8:18 hrs. Martes 14 de marzo de 2017 Derouchette Bonnemaison Muñoz

Gracias a cada uno de mis entrevistados

Como parte de mi labor como periodista en "El Observador" conocí una y mil historias y cada uno de mis entrevistados aportó su granito a la forma con la que hoy miro y enfrento el mundo, por lo mismo aprovecho para agradecerle al destino por haberlos puesto en mi camino.

Muchos no me recordarán, algunos ni supieron que fui yo quien los entrevistó y otros me odiaron en su momento, pero ya deben haberlo olvidado. En mi mochila de experiencias guardé que la vida hay que aprovecharla día a día, siempre tratando de estrujar el lado positivo de todo y desechando lo negativo.

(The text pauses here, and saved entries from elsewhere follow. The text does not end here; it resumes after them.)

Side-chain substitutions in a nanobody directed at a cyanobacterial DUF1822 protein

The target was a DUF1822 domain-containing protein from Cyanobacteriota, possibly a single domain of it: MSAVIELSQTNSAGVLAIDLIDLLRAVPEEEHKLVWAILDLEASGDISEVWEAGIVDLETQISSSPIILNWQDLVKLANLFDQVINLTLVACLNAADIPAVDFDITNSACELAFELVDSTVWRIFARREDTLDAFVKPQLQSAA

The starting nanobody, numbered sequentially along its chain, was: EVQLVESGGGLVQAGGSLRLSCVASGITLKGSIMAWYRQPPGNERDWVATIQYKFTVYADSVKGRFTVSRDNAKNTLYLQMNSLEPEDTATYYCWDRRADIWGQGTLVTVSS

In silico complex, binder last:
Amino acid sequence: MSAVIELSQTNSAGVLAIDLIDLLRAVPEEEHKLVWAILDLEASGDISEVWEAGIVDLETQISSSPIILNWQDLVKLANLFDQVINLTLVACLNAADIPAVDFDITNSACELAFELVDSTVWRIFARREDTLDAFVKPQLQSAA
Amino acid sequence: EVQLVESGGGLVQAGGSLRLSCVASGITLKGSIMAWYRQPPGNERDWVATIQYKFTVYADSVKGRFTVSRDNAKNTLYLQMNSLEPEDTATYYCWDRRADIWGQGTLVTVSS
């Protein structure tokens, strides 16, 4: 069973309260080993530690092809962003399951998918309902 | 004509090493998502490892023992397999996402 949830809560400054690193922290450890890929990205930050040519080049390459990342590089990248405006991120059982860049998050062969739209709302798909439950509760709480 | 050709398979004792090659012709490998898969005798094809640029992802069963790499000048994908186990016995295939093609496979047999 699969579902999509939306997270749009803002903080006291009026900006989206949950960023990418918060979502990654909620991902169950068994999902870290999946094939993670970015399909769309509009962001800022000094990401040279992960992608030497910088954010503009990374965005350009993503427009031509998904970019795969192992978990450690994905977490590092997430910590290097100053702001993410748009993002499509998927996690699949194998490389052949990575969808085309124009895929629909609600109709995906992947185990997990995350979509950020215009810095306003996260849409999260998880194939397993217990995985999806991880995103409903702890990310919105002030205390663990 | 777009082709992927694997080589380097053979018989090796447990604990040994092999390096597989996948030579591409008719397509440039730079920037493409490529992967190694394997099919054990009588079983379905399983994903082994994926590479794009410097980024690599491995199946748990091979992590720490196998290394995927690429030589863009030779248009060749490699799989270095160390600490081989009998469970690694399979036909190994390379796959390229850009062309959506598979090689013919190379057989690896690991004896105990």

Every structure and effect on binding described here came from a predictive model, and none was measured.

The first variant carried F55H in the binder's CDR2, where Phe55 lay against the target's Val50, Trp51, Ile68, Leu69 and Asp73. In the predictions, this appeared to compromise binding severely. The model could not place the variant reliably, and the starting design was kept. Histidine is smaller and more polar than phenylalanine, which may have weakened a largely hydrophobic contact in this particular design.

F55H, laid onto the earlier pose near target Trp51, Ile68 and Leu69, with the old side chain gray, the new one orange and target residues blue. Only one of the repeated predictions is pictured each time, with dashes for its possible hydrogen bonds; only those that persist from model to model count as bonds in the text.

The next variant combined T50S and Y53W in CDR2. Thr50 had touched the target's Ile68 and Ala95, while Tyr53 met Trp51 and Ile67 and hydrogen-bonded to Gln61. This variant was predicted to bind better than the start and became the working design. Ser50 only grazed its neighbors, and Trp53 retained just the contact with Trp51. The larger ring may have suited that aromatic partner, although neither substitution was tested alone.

Y cómo no hacerlo, si en mi corta trayectoria puedo recordar que, por ejemplo, en el 2014 conocí la historia del bombero liguano Juan Carlos López, quien en el 2005 acudió a un incendio y mientras sacaba unas mangueras el carro retrocedió y le aplastó su pierna y su pie, pero como si esto fuera poco un errado diagnostico médico en el hospital local generó que la fractura que tenía se infectara, lo que causó que le amputaran el pie. Estuvo en coma, perdió la vista y tuvo otras complicaciones de salud, pero casi una década después del accidente lo entrevisté y estaba dando sus primeros pasos, siempre acompañado de su esposa Jéssica.

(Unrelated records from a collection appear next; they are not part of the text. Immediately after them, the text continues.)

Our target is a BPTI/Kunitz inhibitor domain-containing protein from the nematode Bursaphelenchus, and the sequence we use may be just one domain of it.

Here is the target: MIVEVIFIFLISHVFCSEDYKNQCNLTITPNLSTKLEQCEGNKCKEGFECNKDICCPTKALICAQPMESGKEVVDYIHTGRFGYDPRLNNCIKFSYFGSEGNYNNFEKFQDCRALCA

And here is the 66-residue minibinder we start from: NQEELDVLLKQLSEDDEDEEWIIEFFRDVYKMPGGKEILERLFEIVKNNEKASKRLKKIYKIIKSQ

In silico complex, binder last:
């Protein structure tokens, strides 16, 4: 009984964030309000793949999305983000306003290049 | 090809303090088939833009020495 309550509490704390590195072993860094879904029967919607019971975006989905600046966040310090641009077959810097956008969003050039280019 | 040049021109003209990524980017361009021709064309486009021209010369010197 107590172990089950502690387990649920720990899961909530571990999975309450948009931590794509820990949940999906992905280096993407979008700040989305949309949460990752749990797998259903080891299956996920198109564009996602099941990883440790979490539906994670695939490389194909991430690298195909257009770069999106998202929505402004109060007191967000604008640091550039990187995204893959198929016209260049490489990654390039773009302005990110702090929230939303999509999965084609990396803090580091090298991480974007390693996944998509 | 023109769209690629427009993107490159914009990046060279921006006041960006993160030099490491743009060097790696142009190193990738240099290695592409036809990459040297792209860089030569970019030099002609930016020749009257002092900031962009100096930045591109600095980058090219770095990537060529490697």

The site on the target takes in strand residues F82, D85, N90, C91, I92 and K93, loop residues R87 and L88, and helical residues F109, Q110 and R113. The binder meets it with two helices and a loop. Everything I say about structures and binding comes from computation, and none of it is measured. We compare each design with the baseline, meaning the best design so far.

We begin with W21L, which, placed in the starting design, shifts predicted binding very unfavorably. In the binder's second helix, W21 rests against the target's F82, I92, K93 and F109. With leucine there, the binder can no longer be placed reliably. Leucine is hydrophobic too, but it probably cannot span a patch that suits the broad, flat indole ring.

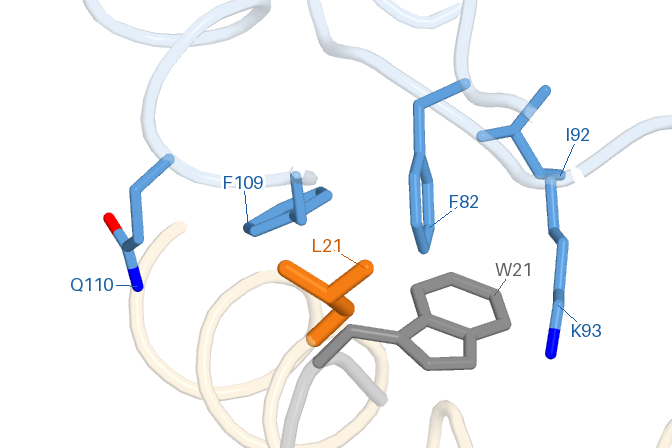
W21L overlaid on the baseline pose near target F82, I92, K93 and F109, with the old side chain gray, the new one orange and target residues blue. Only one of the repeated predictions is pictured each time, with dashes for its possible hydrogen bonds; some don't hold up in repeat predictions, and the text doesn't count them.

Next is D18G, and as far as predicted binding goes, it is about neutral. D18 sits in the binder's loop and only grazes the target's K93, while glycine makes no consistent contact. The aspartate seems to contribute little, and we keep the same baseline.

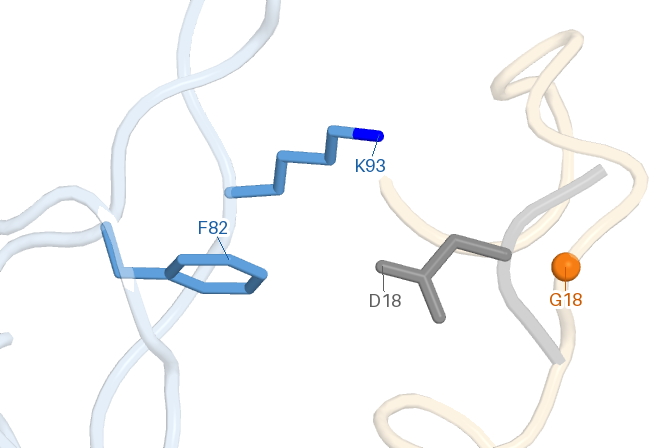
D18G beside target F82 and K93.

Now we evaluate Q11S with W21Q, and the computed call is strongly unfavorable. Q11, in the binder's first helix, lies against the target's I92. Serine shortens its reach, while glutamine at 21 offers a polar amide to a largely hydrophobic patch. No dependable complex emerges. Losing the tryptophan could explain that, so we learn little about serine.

En aquella entrevista él me sorprendió con su sentido del humor, sobre todo cuando me comentó que una de las cosas que extrañaba era comer harto. Han pasado tres años y si hay historias que me han marcado, esta es una de ellas. Y es que generalmente me topo con gente que frente a problemas les busca "la quinta pata al gato" y no la solución. Él ya no puede ver los partidos de Colo Colo, pero los escucha. No puede salir en un carro a los incendios, pero está atento a su equipo portátil. Lucha por dar nuevos pasos en su vida. Me imagino que debe tener momentos difíciles, pero continúa aprovechando lo que tiene a su alcance.

Viudas, madres que perdieron a sus hijos por enfermedad o en accidentes, padres que luchan por sus hijos enfermos, me confiaron sus testimonios y -aunque suene cursi- conocer estas realidades de primera fuente hizo que tras escribir las notas agradeciera cada segundo de vida.

También sentí alegría cuando emprendedores, ganadores de concursos, padres y madres orgullosos de sus hijos sonreían contándome sus logros. Tampoco faltaron los entrevistados que buscaban que les solucionaran todo y de ellos aprendí que era mejor rebuscándomelas sola, pues eso de pedir y pedir termina siendo patético.

Gracias a todos, porque de una u otra manera me permitieron aprender algo de cada uno. Hasta siempre.